また、皆が「安心して働ける環境づくり」のために、給与やボーナス、手当の査定を充実させたり、有給休暇の完全取得を進めるなどの給与や休日の条件を整備しました。これにより、各スタッフがやりがいを持って、自ら考え、また安心して働き続けられる職場環境を整えていきました。
併せて、事務作業の効率化に取り組みました。時間のかかる事務や書類作成から脱却するために、会計管理は専用アプリの活用と外注によるリモート管理とし、労務管理は専用アプリにより自動化を進めるなどし、事務の大幅な省力を実現してきました。

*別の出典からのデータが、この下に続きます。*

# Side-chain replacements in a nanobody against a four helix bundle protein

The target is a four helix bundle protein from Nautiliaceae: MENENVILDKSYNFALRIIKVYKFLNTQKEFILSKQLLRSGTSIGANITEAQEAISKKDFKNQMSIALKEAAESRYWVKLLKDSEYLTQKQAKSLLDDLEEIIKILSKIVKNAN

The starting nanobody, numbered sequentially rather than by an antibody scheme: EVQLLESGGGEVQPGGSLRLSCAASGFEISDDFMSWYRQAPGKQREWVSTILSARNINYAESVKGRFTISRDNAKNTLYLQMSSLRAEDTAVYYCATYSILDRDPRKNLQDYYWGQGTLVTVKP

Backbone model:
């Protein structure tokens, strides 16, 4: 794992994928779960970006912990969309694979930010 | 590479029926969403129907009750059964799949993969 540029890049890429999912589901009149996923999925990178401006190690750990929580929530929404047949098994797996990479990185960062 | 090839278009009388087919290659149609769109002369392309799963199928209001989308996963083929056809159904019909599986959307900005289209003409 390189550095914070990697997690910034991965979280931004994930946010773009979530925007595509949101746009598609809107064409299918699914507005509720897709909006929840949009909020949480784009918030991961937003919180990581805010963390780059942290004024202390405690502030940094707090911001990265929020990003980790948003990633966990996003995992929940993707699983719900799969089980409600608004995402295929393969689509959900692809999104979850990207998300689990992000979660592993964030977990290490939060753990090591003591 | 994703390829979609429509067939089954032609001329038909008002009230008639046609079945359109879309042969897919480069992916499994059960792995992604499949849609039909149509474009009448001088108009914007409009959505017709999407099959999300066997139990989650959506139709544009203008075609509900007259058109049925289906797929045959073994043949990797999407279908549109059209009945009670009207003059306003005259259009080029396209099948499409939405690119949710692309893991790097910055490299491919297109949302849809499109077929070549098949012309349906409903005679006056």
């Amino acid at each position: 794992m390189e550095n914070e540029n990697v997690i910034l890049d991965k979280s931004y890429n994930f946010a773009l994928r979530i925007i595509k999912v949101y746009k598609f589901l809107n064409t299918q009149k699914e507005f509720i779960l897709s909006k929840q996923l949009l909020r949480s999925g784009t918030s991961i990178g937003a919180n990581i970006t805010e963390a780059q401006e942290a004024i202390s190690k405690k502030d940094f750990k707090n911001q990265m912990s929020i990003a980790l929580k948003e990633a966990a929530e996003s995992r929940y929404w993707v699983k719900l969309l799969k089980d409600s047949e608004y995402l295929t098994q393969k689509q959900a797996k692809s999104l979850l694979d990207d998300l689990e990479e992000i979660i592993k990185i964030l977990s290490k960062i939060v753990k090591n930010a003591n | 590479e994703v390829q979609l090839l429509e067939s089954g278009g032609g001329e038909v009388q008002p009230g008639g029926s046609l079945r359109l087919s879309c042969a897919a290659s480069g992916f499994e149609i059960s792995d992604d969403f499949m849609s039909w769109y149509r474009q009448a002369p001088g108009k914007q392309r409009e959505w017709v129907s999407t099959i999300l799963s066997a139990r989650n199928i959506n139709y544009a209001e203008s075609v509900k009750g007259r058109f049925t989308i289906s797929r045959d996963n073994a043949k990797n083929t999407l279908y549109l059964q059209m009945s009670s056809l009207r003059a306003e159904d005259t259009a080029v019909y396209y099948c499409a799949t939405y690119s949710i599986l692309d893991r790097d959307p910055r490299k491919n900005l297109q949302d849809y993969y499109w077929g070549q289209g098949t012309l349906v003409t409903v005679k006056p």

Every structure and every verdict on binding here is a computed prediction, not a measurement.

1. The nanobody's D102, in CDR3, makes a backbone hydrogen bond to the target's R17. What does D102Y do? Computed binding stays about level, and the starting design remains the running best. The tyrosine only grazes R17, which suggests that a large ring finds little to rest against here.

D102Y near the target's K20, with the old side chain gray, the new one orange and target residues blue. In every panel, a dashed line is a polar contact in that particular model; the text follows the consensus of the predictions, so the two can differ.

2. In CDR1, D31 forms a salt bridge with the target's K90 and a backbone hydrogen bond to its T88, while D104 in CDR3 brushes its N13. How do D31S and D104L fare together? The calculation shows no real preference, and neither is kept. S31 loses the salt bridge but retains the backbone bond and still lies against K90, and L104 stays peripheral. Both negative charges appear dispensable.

これらの取り組みの結果、栗原さん自身が現場を離れていても、社員を中心に現場が自走する体制を作ることができました。そして、栗原さんが新たな構想にチャレンジする環境づくりにも繋がりました。
商品に新たな価値を創る!
人件費、資材費の増大する経営環境の中、利益向上には、生産コストに見合った売価交渉や販売先の確保・選定が必要です。この対策として栗原さんは、自社でコントロールできる部門を増やしていくこと、つまり、「オリジナルの商品や販路を持つこと」が重要であるとし、自社主要品目の小ネギを活用した加工品ネギキムチの開発に動き始めました。

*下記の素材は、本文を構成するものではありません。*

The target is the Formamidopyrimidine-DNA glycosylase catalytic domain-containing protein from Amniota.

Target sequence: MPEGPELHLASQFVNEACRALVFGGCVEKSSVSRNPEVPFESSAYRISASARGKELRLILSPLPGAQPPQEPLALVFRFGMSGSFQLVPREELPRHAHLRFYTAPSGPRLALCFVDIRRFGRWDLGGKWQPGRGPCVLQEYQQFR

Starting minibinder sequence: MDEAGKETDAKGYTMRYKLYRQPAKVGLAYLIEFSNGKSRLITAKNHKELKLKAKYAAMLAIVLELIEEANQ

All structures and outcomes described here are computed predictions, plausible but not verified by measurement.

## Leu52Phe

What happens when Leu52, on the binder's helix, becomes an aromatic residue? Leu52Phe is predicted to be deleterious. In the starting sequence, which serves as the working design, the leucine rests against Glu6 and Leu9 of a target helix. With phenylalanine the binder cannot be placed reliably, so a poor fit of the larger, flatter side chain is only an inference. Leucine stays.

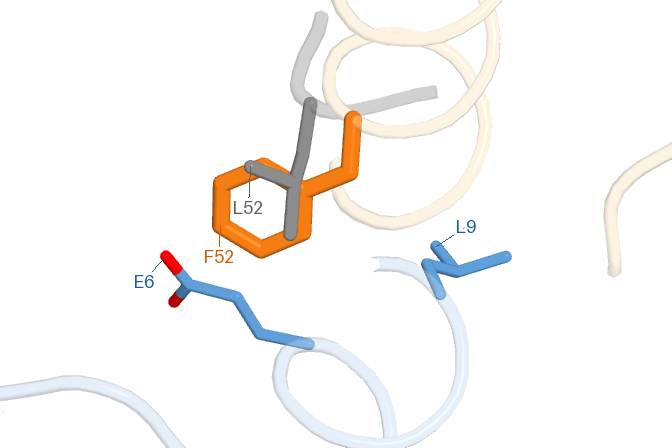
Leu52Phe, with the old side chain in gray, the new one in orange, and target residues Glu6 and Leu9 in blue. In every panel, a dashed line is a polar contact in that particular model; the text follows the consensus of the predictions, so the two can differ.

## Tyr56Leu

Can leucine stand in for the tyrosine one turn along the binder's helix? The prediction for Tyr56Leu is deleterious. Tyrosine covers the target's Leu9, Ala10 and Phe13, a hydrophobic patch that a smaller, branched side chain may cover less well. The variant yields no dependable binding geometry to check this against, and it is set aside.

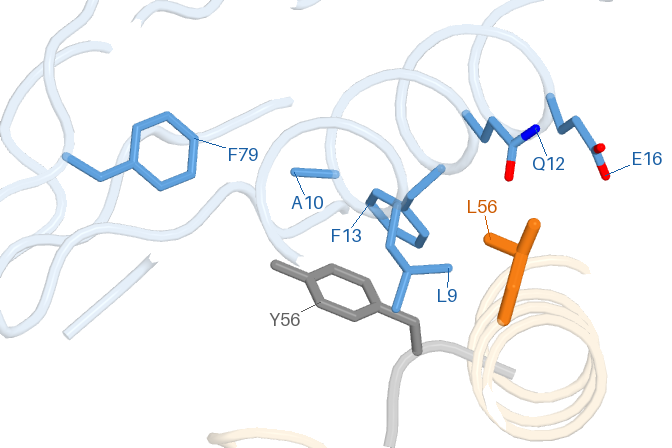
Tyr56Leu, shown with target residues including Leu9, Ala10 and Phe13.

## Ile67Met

栗原さん自身は、調理師免許を持っており、「よりおいしく、小ネギを食べてもらいたい」その一心で1年の歳月をかけ、新商品『栗原農園のネギキムチ』を開発、2022年4月に販売を開始しました(図2)。同年開催の「いばらき農の6次化商品コンテスト」では、素材の良さを引き出す調理法と様々な食べ方を考えられるメニュー提案のパッケージが評価され、特別賞を受賞しました。
「発表スライド」より
開発面で意識した点は、おいしく楽しくの経営理念にあっているか、自社商品である米・サラダ野菜との親和性が良く自社商品に新たな価値を創り、強みを活かすことができるか、利益率を上げるためのシンプルな工程を実現できるか、などでした。

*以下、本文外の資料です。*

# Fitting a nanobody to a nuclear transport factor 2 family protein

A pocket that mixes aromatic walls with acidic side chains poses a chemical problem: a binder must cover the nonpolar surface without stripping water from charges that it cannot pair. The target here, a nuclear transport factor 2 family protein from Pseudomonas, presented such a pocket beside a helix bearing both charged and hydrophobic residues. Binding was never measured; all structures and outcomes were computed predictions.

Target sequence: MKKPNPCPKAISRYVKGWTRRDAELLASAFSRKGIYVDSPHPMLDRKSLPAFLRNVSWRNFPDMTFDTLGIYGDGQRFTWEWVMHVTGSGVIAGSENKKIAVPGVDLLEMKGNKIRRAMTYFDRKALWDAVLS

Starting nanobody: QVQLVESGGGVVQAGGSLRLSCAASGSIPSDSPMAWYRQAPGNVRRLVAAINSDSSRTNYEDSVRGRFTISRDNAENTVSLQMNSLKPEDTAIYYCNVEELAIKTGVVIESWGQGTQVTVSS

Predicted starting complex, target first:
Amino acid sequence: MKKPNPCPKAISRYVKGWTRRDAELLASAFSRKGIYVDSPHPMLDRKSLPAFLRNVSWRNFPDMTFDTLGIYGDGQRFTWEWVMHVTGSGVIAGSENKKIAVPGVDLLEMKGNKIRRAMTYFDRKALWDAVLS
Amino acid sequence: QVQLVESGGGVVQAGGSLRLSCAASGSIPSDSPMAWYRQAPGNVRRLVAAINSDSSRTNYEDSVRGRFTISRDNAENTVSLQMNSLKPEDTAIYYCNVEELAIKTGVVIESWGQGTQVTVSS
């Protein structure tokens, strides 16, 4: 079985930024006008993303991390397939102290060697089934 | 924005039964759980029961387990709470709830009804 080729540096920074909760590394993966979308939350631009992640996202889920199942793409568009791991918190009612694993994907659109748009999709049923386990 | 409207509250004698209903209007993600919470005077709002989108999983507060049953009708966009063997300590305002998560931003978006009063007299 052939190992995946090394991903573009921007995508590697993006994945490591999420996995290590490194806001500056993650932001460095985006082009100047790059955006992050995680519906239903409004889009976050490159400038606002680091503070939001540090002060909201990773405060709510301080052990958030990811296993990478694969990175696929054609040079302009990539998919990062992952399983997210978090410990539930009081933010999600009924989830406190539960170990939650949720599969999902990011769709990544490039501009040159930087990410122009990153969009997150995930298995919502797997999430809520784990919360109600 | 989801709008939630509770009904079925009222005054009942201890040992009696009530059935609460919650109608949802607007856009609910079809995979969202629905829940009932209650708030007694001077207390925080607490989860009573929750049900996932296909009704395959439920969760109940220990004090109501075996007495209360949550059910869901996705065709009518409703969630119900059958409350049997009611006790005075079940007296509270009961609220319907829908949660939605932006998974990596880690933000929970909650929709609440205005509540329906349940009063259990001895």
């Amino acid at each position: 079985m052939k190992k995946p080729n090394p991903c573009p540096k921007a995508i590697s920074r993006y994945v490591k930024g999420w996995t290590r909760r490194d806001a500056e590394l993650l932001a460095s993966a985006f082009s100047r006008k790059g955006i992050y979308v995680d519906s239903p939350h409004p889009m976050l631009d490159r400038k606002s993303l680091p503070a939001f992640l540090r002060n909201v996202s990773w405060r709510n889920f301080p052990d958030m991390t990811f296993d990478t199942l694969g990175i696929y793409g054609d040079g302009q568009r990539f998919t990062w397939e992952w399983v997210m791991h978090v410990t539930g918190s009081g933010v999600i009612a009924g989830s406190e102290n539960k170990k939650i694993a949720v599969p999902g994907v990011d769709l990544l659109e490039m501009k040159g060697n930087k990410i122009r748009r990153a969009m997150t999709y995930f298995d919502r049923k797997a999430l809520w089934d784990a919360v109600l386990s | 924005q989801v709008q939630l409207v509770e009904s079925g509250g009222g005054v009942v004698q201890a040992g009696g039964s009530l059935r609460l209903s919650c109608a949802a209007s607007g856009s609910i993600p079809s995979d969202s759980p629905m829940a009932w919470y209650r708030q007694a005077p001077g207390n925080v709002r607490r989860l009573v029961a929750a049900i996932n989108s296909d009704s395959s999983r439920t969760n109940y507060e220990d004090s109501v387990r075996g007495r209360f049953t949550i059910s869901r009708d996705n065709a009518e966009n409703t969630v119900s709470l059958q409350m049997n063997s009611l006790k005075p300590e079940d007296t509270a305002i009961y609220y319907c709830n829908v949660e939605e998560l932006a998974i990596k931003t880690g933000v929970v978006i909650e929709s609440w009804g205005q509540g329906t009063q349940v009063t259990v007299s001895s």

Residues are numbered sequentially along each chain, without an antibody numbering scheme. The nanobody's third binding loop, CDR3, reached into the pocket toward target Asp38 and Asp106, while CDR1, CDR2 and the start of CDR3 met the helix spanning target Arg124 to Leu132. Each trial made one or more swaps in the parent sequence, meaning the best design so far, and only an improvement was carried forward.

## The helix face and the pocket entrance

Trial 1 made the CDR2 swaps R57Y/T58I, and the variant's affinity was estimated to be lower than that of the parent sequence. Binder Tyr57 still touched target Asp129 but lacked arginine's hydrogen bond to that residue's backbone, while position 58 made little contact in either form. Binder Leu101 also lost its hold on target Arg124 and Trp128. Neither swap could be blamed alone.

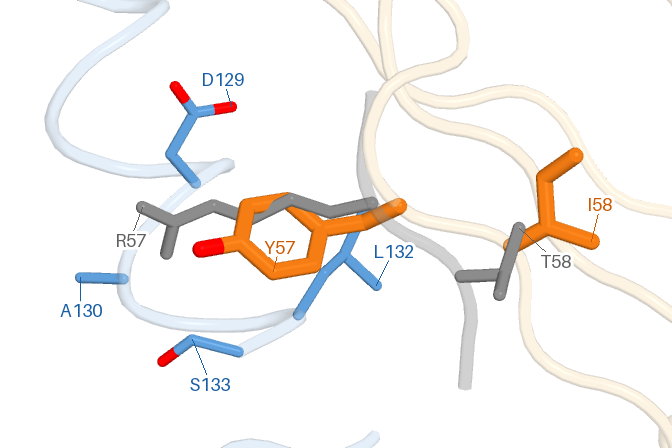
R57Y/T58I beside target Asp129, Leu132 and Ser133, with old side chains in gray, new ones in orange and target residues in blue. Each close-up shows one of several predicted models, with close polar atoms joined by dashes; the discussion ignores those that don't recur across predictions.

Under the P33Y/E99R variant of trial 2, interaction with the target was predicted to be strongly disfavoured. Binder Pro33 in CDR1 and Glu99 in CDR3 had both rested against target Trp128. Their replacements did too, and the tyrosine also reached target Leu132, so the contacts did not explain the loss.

販売面では、キムチの試作段階から、現在のお客様の評価や需要を伺い、PR活動を行い、販売初期からの売上確保を目指してきました。また、新たな販路確保に向けて、商品のコンセプトに合った県内の飲食店や精肉店、惣菜店等に営業を行いました。県外向けには、オンライン販売機能の充実と体制強化とともに、SNSを活用したPRを行いました。SNSでは、栗原さん自身が、小ネギやキムチの作り方や美味しい食べ方を細やかに実演し発信しています。その効果もあり、フォロワー数や動画再生回数は回を追うごとに増大しており、県を超えて幅広なPRにつながっています。
これらの取り組みによって、『栗原農園のネギキムチ』の販売実績は、着実に増加しているところです。
雇用環境やバックオフィスを整えることが大切
栗原さんの想いは、「小ネギを使ったネギキムチを日本の定番にすること、併せて他の自社商品の購買層も広げていくこと」です。引き続き顧客確保を行いながら、効率的な生産体制を整えるため、新加工施設の建設も視野に入れたいと語っていました。
「自分の想いを実現するには、まず雇用環境やバックオフィスを整えることが大切」と語る栗原さんの取り組みは、後に続く若手農業者に大変参考になる事例になったことと思います。柔軟な姿勢で改善を繰り返し、今後の経営発展を目指していく栗原さんに、講演後には、期待を込めた大きな拍手が送られました。